WORK REQUIRED:
Omitting all images, transcribe the entries word for word.

LISTED RECORDS:
↓↓↓
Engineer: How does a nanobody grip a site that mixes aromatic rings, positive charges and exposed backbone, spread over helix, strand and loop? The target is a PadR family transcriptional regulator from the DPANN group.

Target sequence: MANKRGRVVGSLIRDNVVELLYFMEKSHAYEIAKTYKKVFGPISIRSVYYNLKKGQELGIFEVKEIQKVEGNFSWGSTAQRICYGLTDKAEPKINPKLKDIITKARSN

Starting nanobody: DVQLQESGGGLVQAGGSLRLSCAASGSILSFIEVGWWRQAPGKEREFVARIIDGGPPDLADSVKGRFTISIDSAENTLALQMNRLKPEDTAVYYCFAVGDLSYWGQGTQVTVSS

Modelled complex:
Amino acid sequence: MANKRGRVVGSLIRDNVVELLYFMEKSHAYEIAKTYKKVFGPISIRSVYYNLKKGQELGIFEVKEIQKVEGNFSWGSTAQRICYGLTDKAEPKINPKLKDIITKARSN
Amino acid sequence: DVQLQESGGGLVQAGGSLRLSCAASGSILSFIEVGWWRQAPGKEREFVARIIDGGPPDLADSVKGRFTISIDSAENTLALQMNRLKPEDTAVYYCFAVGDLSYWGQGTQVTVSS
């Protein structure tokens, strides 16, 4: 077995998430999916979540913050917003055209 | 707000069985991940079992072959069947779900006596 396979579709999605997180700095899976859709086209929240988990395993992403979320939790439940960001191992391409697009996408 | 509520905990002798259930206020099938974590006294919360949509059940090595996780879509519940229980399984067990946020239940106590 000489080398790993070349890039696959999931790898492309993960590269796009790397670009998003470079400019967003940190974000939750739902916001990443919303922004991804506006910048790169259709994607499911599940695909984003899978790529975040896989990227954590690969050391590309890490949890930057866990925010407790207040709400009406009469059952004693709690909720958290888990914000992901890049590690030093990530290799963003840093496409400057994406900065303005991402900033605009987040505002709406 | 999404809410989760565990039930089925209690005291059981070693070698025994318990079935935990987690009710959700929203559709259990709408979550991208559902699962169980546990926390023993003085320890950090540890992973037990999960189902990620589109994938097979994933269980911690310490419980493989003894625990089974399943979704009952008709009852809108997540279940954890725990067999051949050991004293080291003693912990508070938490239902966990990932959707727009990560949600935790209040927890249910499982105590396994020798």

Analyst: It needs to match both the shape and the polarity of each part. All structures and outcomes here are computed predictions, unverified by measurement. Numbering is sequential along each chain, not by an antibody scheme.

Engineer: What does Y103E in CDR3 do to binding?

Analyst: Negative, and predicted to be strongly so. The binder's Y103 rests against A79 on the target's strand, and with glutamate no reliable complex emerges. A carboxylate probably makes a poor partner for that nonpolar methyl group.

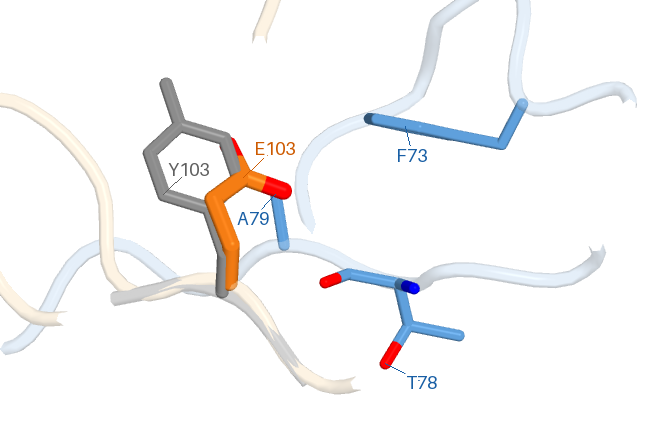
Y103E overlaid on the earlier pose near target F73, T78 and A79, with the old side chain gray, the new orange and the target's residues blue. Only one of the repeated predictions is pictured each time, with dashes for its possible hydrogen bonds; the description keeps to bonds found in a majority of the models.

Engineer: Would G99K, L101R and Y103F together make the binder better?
↑↑↑
SOLUTION TO THE PROBLEM:
Engineer: How does a nanobody grip a site that mixes aromatic rings, positive charges and exposed backbone, spread over helix, strand and loop? The target is a PadR family transcriptional regulator from the DPANN group.

Target sequence: MANKRGRVVGSLIRDNVVELLYFMEKSHAYEIAKTYKKVFGPISIRSVYYNLKKGQELGIFEVKEIQKVEGNFSWGSTAQRICYGLTDKAEPKINPKLKDIITKARSN

Starting nanobody: DVQLQESGGGLVQAGGSLRLSCAASGSILSFIEVGWWRQAPGKEREFVARIIDGGPPDLADSVKGRFTISIDSAENTLALQMNRLKPEDTAVYYCFAVGDLSYWGQGTQVTVSS

Modelled complex:
Amino acid sequence: MANKRGRVVGSLIRDNVVELLYFMEKSHAYEIAKTYKKVFGPISIRSVYYNLKKGQELGIFEVKEIQKVEGNFSWGSTAQRICYGLTDKAEPKINPKLKDIITKARSN
Amino acid sequence: DVQLQESGGGLVQAGGSLRLSCAASGSILSFIEVGWWRQAPGKEREFVARIIDGGPPDLADSVKGRFTISIDSAENTLALQMNRLKPEDTAVYYCFAVGDLSYWGQGTQVTVSS
């Protein structure tokens, strides 16, 4: 077995998430999916979540913050917003055209 | 707000069985991940079992072959069947779900006596 396979579709999605997180700095899976859709086209929240988990395993992403979320939790439940960001191992391409697009996408 | 509520905990002798259930206020099938974590006294919360949509059940090595996780879509519940229980399984067990946020239940106590 000489080398790993070349890039696959999931790898492309993960590269796009790397670009998003470079400019967003940190974000939750739902916001990443919303922004991804506006910048790169259709994607499911599940695909984003899978790529975040896989990227954590690969050391590309890490949890930057866990925010407790207040709400009406009469059952004693709690909720958290888990914000992901890049590690030093990530290799963003840093496409400057994406900065303005991402900033605009987040505002709406 | 999404809410989760565990039930089925209690005291059981070693070698025994318990079935935990987690009710959700929203559709259990709408979550991208559902699962169980546990926390023993003085320890950090540890992973037990999960189902990620589109994938097979994933269980911690310490419980493989003894625990089974399943979704009952008709009852809108997540279940954890725990067999051949050991004293080291003693912990508070938490239902966990990932959707727009990560949600935790209040927890249910499982105590396994020798």

Analyst: It needs to match both the shape and the polarity of each part. All structures and outcomes here are computed predictions, unverified by measurement. Numbering is sequential along each chain, not by an antibody scheme.

Engineer: What does Y103E in CDR3 do to binding?

Analyst: Negative, and predicted to be strongly so. The binder's Y103 rests against A79 on the target's strand, and with glutamate no reliable complex emerges. A carboxylate probably makes a poor partner for that nonpolar methyl group.

Y103E overlaid on the earlier pose near target F73, T78 and A79, with the old side chain gray, the new orange and the target's residues blue. Only one of the repeated predictions is pictured each time, with dashes for its possible hydrogen bonds; the description keeps to bonds found in a majority of the models.

Engineer: Would G99K, L101R and Y103F together make the binder better?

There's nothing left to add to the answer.